Precise parcellation of functional networks (FNs) of early developing human brain is the fundamental basis for identifying biomarker of developmental disorders and understanding functional development. Resting-state fMRI (rs-fMRI) enables in vivo exploration of functional changes, but adult FN parcellations cannot be directly applied to the neonates due to incomplete network maturation. No standardized neonatal functional atlas is currently available. To solve this fundamental issue, we propose TReND, a novel and fully automated self-supervised transformer-autoencoder framework that integrates regularized nonnegative matrix factorization (RNMF) to unveil the FNs in neonates. TReND effectively disentangles spatiotemporal features in voxel-wise rs-fMRI data. The framework integrates confidence-adaptive masks into transformer self-attention layers to mitigate noise influence. A self supervised decoder acts as a regulator to refine the encoder's latent embeddings, which serve as reliable temporal features. For spatial coherence, we incorporate brain surface-based geodesic distances as spatial encodings along with functional connectivity from temporal features. The TReND clustering approach processes these features under sparsity and smoothness constraints, producing robust and biologically plausible parcellations. We extensively validated our TReND framework on three different rs-fMRI datasets: simulated, dHCP and HCP-YA against comparable traditional feature extraction and clustering techniques.

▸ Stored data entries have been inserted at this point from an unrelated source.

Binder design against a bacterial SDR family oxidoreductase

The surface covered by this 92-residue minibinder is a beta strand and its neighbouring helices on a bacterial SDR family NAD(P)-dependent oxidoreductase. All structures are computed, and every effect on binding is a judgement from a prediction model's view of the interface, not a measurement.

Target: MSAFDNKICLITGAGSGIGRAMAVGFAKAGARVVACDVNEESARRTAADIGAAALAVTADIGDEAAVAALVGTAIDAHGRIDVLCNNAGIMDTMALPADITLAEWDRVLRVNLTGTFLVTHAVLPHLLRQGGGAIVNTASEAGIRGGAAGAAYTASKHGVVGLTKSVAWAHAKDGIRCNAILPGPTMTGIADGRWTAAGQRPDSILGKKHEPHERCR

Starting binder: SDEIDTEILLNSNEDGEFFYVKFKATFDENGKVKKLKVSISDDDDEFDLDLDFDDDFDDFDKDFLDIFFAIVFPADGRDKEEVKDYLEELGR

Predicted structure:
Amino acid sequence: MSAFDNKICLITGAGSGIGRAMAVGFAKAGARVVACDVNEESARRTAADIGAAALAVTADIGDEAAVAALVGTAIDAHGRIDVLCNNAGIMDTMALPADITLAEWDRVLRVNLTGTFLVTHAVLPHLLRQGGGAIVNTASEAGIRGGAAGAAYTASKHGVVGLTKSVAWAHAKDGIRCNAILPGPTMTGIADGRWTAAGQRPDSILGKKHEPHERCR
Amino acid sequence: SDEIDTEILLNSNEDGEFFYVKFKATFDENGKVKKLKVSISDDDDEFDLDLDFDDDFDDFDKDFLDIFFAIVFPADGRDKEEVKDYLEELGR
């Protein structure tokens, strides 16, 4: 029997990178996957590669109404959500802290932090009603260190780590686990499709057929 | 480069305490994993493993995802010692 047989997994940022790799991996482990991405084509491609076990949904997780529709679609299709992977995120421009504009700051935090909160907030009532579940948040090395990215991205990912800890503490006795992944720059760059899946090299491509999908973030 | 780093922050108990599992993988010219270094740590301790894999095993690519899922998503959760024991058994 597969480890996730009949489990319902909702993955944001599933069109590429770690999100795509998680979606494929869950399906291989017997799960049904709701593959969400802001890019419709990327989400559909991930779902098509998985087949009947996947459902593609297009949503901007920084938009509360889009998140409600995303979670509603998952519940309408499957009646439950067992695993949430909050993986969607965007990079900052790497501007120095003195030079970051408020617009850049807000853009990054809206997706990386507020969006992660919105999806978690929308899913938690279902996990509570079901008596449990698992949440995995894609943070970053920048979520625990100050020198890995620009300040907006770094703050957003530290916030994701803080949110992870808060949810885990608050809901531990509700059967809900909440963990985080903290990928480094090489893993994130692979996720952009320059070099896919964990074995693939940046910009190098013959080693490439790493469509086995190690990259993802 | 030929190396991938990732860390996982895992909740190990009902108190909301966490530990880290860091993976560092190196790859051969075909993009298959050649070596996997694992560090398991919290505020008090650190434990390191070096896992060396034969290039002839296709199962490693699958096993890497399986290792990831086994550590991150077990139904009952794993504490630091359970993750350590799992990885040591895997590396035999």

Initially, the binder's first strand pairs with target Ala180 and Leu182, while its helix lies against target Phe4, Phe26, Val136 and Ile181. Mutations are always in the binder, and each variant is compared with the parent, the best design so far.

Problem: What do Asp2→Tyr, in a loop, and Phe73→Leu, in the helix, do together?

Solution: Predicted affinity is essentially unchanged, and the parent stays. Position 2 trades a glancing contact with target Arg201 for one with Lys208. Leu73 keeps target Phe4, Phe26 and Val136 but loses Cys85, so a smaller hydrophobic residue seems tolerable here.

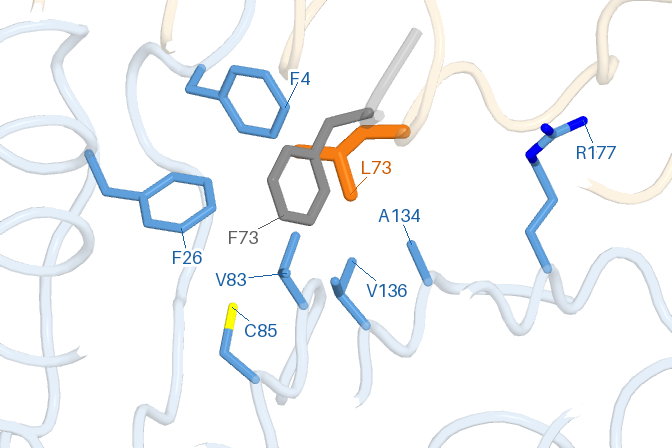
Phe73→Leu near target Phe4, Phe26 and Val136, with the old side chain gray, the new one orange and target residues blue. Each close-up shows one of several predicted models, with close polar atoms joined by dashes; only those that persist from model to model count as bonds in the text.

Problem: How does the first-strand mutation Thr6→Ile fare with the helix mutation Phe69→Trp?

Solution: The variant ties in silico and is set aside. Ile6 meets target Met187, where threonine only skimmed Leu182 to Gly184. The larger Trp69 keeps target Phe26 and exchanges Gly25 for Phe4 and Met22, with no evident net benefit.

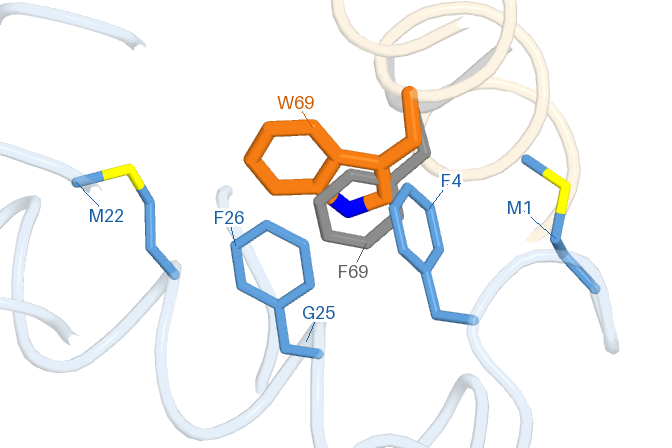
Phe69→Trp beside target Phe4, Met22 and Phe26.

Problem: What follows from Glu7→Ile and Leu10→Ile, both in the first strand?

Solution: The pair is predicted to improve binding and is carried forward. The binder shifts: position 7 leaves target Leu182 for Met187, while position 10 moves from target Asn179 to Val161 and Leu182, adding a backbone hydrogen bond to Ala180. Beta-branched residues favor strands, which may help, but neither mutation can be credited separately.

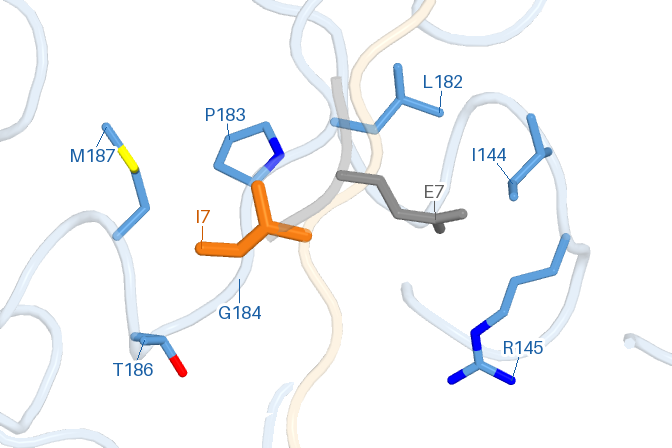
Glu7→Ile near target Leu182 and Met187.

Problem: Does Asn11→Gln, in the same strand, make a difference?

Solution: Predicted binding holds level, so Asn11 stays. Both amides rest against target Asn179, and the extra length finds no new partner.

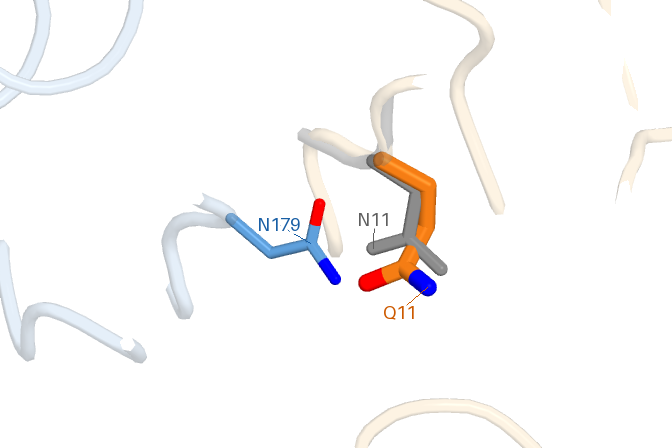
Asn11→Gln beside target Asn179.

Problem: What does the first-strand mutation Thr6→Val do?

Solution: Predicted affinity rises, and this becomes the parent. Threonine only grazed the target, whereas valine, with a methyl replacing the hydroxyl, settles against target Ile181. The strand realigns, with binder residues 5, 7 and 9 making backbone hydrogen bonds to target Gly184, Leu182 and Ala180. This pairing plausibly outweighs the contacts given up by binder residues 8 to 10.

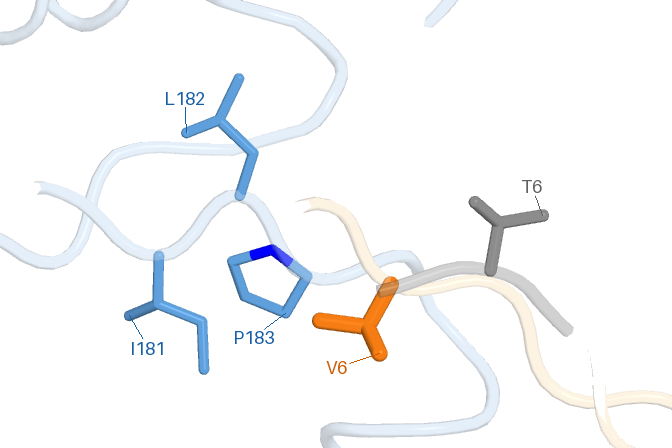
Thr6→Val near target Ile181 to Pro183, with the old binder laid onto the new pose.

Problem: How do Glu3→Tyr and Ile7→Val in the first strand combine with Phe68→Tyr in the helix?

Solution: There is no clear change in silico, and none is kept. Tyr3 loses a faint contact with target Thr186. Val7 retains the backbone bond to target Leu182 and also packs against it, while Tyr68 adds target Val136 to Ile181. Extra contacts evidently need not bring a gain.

Our results demonstrated the superiority of the TReND framework in the delineation of neonate FNs with significantly better spatial contiguity and functional homogeneity. Collectively, we established TReND, a novel and robust framework, for neonatal FN delineation. TReND-derived neonatal FNs could serve as a neonatal functional atlas for perinatal populations in health and disease.

Paper Structure

This paper contains 14 sections, 4 equations, 5 figures.

Figures (5)

  • Figure 1: Schematic representation of end-to-end functional parcellation framework. A. Processed Blood Oxygenation Level Dependent (BOLD) fMRI data. B. Feature extraction using transformer-based autoencoder to convert BOLD signals into low-dimensional embeddings. C. Correlation matrix from the transformer-based feature embeddings. D. Clustering using RNMF $+$ KMeans are performed to generate parcellation of different regions. E. Parcellation shows different regions based on correlation matrix.
  • Figure 2: Performance evaluation of TReND versus traditional parcellation methods on simulated data. A.Left panel: The cartoon illustrates how TReND extracts features and preserves more fine-grained details. Right panel: Comparison of feature extraction techniques: Principal component analysis (PCA), Uniform manifold approximation and projection (UMAP), Tensor decomposition (TD), and TReND. B.Left panel: The cartoon shows how TReND produces spatially coherent clusters. Right panel: Comparison of clustering methods: kernel-PCA (kPCA), Independent component analysis (ICA), NMF, and TReND.
  • Figure 3: Coarse parcellation of 7 functional networks in neonates derived from a 300-subject dHCP cohort. A. Stability analysis of the clustering algorithm identifies 7 and 19 networks as robust estimates. B. Neonatal cortical parcellation of 7 FNs. C. Confidence map representing the reliability of the 7 neonatal FNs parcellation. D. Discovery and replication of the 7 neonatal FNs cortical parcellation. E. Dice score evaluation FN-wise. F. Comparison of primary and higher-order FNs in TReND-derived neonate and adult atlas ref3. (Abbreviation: C.: Component)
  • Figure 4: Fine-grained parcellation of 19 functional networks in neonates derived from a 300-subject dHCP cohort. A. Neonatal cortical parcellation of 19 FNs. B. Confidence map representing the reliability of the 19 neonatal FNs parcellation. C. Discovery and replication of the 19 neonatal FNs cortical parcellation. D. Dice score evaluation of FN-wise via bootstrap analysis, assessing the consistency of the parcellation.
  • Figure 5: Validation of TReND's performance on the HCP-YA dataset. Consistency of the 7 FNs identified by TReND compared to the Yeo 7-network atlas evaluated with dice.